More capacity is only part of the answer, however. The other part, which is also essential, lies in reform, which entails consistently providing patients with the quickest access to care using the capacity available to us.It is simply the case that some parts of our health service fare better at this than others. What is needed is consistency across the health service in applying the approaches we know work best for patients. Changes to working practices are needed, including having senior decision-makers rostered in the evenings and at weekends. In the hospitals, this includes senior decision-makers for patient assessment, treatment, admission and discharge. This is one of the critical changes we are bringing about in the new consultant contract.

It is not of course just about consultants, many of whom already work evenings and weekends. Consultants and their patients need regular access to theatres and diagnostics. Many healthcare professionals are involved in patient discharge, including health and social care professionals, both in the hospitals and in the community healthcare teams. Over the past few weeks, we have seen just how impactful it is when weekend discharge is increased. We have seen just how big a difference it makes to the number of patients waiting on trolleys and we know some of the best performing hospitals, including those that rarely, if ever, have patients on trolleys, already operate much higher weekend and late evening discharge levels.

There needs to be a relentless focus by managerial and clinical leadership on patient flow. We know many hospitals do this very well and we must see this done consistently across the country. Changes to discharge planning and funding are needed in some areas. This includes block-booking of private capacity, block-booking step-down beds in nursing homes and working with nursing homes to avoid unnecessary presentations to accident and emergency departments.
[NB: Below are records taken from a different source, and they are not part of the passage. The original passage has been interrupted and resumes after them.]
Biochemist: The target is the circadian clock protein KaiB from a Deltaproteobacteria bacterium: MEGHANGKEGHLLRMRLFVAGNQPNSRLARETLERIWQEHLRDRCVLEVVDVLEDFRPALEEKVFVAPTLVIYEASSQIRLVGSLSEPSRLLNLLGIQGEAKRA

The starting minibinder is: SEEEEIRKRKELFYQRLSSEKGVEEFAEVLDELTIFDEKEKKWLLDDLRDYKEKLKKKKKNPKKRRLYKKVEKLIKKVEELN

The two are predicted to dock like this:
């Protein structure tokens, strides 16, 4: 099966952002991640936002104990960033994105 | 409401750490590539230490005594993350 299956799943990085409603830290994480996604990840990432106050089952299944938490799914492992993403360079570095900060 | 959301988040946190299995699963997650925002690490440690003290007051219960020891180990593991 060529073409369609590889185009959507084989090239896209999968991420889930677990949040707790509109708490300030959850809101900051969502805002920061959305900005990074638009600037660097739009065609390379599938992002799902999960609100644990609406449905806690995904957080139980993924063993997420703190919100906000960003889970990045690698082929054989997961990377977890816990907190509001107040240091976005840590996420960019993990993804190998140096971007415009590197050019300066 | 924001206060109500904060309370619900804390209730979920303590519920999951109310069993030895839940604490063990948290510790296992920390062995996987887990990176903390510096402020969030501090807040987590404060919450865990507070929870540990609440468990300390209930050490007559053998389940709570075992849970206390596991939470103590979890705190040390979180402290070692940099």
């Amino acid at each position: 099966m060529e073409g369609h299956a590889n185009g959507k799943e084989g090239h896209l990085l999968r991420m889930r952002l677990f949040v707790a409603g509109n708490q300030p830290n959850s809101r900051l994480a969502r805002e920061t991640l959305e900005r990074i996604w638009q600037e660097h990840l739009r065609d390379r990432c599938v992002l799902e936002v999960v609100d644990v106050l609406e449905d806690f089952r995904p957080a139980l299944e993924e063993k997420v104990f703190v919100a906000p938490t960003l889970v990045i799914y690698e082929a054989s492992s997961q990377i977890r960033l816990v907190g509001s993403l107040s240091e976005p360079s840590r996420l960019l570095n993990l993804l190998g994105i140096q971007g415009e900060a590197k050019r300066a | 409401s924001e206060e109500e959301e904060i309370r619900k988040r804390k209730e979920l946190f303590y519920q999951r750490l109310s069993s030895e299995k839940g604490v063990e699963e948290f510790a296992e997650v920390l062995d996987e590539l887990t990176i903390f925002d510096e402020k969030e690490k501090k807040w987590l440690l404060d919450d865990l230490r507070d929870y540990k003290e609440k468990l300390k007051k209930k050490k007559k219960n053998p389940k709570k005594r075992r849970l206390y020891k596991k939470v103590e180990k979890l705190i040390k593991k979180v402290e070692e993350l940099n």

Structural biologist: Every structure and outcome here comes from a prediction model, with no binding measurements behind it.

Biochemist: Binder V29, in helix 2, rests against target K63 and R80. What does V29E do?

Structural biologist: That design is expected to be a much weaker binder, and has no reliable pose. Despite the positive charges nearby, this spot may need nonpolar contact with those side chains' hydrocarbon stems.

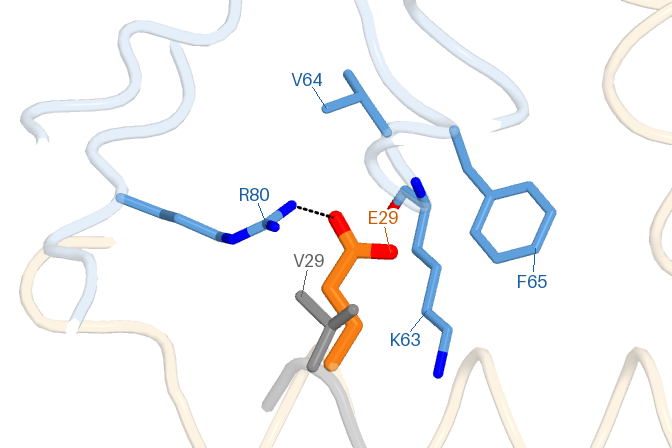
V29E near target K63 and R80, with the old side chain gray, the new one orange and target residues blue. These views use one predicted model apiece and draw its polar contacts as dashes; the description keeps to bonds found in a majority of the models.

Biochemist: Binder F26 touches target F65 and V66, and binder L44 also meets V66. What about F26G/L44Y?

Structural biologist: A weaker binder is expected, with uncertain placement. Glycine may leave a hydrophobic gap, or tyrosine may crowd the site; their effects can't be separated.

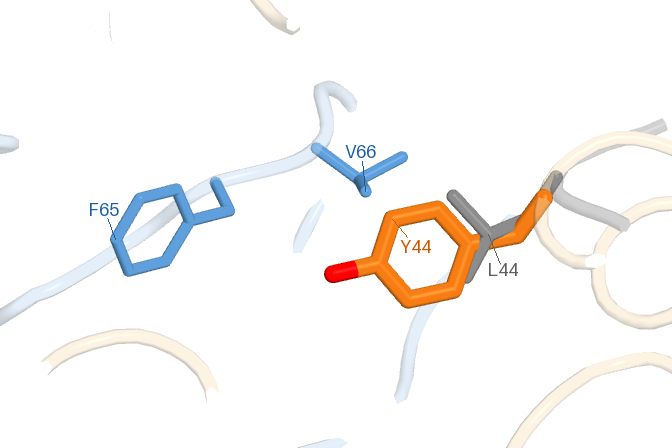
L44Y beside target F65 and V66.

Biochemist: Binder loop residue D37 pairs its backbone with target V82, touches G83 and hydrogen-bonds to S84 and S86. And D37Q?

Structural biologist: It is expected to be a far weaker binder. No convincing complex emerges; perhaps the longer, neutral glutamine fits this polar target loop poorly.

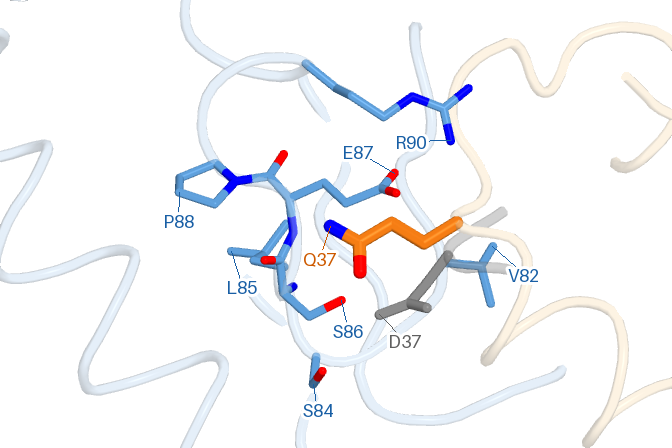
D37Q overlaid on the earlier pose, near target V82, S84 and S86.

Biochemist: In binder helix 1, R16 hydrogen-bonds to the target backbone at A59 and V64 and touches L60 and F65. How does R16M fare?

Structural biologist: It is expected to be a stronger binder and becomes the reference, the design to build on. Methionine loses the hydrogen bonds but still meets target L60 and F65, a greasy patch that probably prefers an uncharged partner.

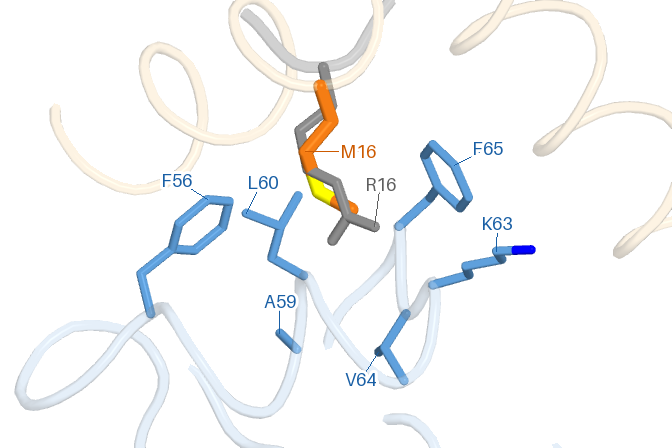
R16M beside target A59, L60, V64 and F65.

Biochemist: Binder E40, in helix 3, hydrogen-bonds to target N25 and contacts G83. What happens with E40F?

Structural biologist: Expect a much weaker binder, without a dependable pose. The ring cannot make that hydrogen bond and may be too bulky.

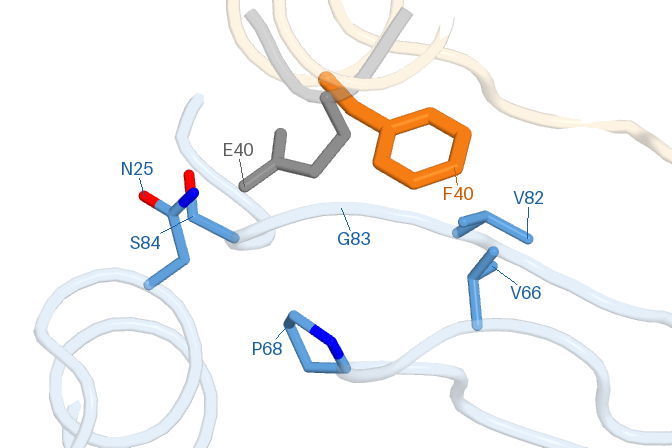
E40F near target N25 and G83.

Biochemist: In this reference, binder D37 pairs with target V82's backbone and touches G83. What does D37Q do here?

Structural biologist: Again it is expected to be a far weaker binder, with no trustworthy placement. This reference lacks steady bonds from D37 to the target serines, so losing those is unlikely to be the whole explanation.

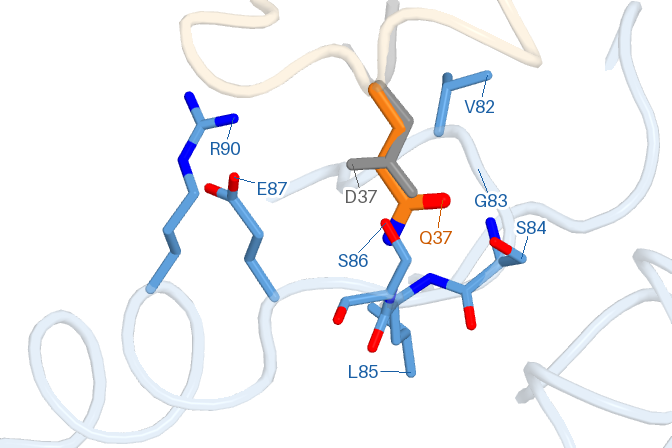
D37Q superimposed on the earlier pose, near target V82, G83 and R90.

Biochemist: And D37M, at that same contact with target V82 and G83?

It is this combination of capacity and reform that leads to better access for patients to the services they need. I am determined to continue with the progress being made, adding more beds, diagnostics and theatres, hiring more healthcare professionals, adding more home care packages, finishing the roll-out of enhanced community services, modernising working practices to ensure the services needed are available when patients need them and supporting hospitals and community healthcare teams to ensure there is consistency of the best approaches seen right across our health services. This is what will provide us with the health service people in Ireland need and deserve, and that our healthcare professionals want to provide.